Work request: All entries that follow are to be written out verbatim.

:: Provided records ::

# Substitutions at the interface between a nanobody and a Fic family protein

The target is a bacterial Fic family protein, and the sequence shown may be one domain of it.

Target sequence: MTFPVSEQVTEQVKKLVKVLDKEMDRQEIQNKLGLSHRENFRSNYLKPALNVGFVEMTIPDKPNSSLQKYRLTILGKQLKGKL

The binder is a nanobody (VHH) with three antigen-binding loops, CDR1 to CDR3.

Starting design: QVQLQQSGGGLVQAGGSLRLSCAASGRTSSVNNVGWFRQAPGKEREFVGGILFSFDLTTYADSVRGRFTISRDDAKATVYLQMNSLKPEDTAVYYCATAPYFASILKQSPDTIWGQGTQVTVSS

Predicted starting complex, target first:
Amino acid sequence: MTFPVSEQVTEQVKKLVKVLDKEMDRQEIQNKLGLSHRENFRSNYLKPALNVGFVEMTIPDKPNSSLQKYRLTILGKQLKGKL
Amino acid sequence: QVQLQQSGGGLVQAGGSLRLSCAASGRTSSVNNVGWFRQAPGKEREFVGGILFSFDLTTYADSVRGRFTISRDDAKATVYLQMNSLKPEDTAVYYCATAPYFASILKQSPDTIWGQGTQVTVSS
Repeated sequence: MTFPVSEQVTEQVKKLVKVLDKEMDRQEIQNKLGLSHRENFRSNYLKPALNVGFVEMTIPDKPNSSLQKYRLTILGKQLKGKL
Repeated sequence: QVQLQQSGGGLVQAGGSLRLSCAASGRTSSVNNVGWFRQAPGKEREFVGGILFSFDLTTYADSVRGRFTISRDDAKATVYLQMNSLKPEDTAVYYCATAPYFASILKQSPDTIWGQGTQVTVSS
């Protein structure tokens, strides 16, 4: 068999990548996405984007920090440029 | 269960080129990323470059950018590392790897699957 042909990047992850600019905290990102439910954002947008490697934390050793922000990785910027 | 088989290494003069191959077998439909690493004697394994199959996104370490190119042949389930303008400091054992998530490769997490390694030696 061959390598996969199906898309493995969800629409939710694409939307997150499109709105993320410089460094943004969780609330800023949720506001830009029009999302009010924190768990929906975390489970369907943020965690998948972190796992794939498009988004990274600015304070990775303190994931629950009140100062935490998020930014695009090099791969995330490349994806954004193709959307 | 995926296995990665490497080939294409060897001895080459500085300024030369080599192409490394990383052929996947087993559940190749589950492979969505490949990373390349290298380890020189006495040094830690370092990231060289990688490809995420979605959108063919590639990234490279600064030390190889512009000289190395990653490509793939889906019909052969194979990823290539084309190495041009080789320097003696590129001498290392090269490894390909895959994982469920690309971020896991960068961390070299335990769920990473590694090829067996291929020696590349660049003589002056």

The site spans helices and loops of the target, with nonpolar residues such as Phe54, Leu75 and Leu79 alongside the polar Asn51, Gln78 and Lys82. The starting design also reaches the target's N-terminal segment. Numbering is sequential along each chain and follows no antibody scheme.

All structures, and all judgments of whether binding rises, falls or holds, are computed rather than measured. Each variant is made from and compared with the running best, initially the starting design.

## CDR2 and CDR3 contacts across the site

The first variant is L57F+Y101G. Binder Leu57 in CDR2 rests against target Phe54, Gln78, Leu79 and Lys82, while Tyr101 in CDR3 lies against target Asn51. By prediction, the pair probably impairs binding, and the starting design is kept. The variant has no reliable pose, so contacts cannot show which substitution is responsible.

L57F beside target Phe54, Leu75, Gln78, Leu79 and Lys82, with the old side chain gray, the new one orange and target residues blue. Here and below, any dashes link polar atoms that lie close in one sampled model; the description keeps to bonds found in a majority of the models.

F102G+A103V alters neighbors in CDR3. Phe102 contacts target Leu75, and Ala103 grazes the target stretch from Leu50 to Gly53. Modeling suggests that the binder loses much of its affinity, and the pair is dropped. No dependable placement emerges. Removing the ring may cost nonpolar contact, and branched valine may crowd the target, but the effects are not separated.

:::

Finished task:
# Substitutions at the interface between a nanobody and a Fic family protein

The target is a bacterial Fic family protein, and the sequence shown may be one domain of it.

Target sequence: MTFPVSEQVTEQVKKLVKVLDKEMDRQEIQNKLGLSHRENFRSNYLKPALNVGFVEMTIPDKPNSSLQKYRLTILGKQLKGKL

The binder is a nanobody (VHH) with three antigen-binding loops, CDR1 to CDR3.

Starting design: QVQLQQSGGGLVQAGGSLRLSCAASGRTSSVNNVGWFRQAPGKEREFVGGILFSFDLTTYADSVRGRFTISRDDAKATVYLQMNSLKPEDTAVYYCATAPYFASILKQSPDTIWGQGTQVTVSS

Predicted starting complex, target first:
Amino acid sequence: MTFPVSEQVTEQVKKLVKVLDKEMDRQEIQNKLGLSHRENFRSNYLKPALNVGFVEMTIPDKPNSSLQKYRLTILGKQLKGKL
Amino acid sequence: QVQLQQSGGGLVQAGGSLRLSCAASGRTSSVNNVGWFRQAPGKEREFVGGILFSFDLTTYADSVRGRFTISRDDAKATVYLQMNSLKPEDTAVYYCATAPYFASILKQSPDTIWGQGTQVTVSS
Repeated sequence: MTFPVSEQVTEQVKKLVKVLDKEMDRQEIQNKLGLSHRENFRSNYLKPALNVGFVEMTIPDKPNSSLQKYRLTILGKQLKGKL
Repeated sequence: QVQLQQSGGGLVQAGGSLRLSCAASGRTSSVNNVGWFRQAPGKEREFVGGILFSFDLTTYADSVRGRFTISRDDAKATVYLQMNSLKPEDTAVYYCATAPYFASILKQSPDTIWGQGTQVTVSS
């Protein structure tokens, strides 16, 4: 068999990548996405984007920090440029 | 269960080129990323470059950018590392790897699957 042909990047992850600019905290990102439910954002947008490697934390050793922000990785910027 | 088989290494003069191959077998439909690493004697394994199959996104370490190119042949389930303008400091054992998530490769997490390694030696 061959390598996969199906898309493995969800629409939710694409939307997150499109709105993320410089460094943004969780609330800023949720506001830009029009999302009010924190768990929906975390489970369907943020965690998948972190796992794939498009988004990274600015304070990775303190994931629950009140100062935490998020930014695009090099791969995330490349994806954004193709959307 | 995926296995990665490497080939294409060897001895080459500085300024030369080599192409490394990383052929996947087993559940190749589950492979969505490949990373390349290298380890020189006495040094830690370092990231060289990688490809995420979605959108063919590639990234490279600064030390190889512009000289190395990653490509793939889906019909052969194979990823290539084309190495041009080789320097003696590129001498290392090269490894390909895959994982469920690309971020896991960068961390070299335990769920990473590694090829067996291929020696590349660049003589002056």

The site spans helices and loops of the target, with nonpolar residues such as Phe54, Leu75 and Leu79 alongside the polar Asn51, Gln78 and Lys82. The starting design also reaches the target's N-terminal segment. Numbering is sequential along each chain and follows no antibody scheme.

All structures, and all judgments of whether binding rises, falls or holds, are computed rather than measured. Each variant is made from and compared with the running best, initially the starting design.

## CDR2 and CDR3 contacts across the site

The first variant is L57F+Y101G. Binder Leu57 in CDR2 rests against target Phe54, Gln78, Leu79 and Lys82, while Tyr101 in CDR3 lies against target Asn51. By prediction, the pair probably impairs binding, and the starting design is kept. The variant has no reliable pose, so contacts cannot show which substitution is responsible.

L57F beside target Phe54, Leu75, Gln78, Leu79 and Lys82, with the old side chain gray, the new one orange and target residues blue. Here and below, any dashes link polar atoms that lie close in one sampled model; the description keeps to bonds found in a majority of the models.

F102G+A103V alters neighbors in CDR3. Phe102 contacts target Leu75, and Ala103 grazes the target stretch from Leu50 to Gly53. Modeling suggests that the binder loses much of its affinity, and the pair is dropped. No dependable placement emerges. Removing the ring may cost nonpolar contact, and branched valine may crowd the target, but the effects are not separated.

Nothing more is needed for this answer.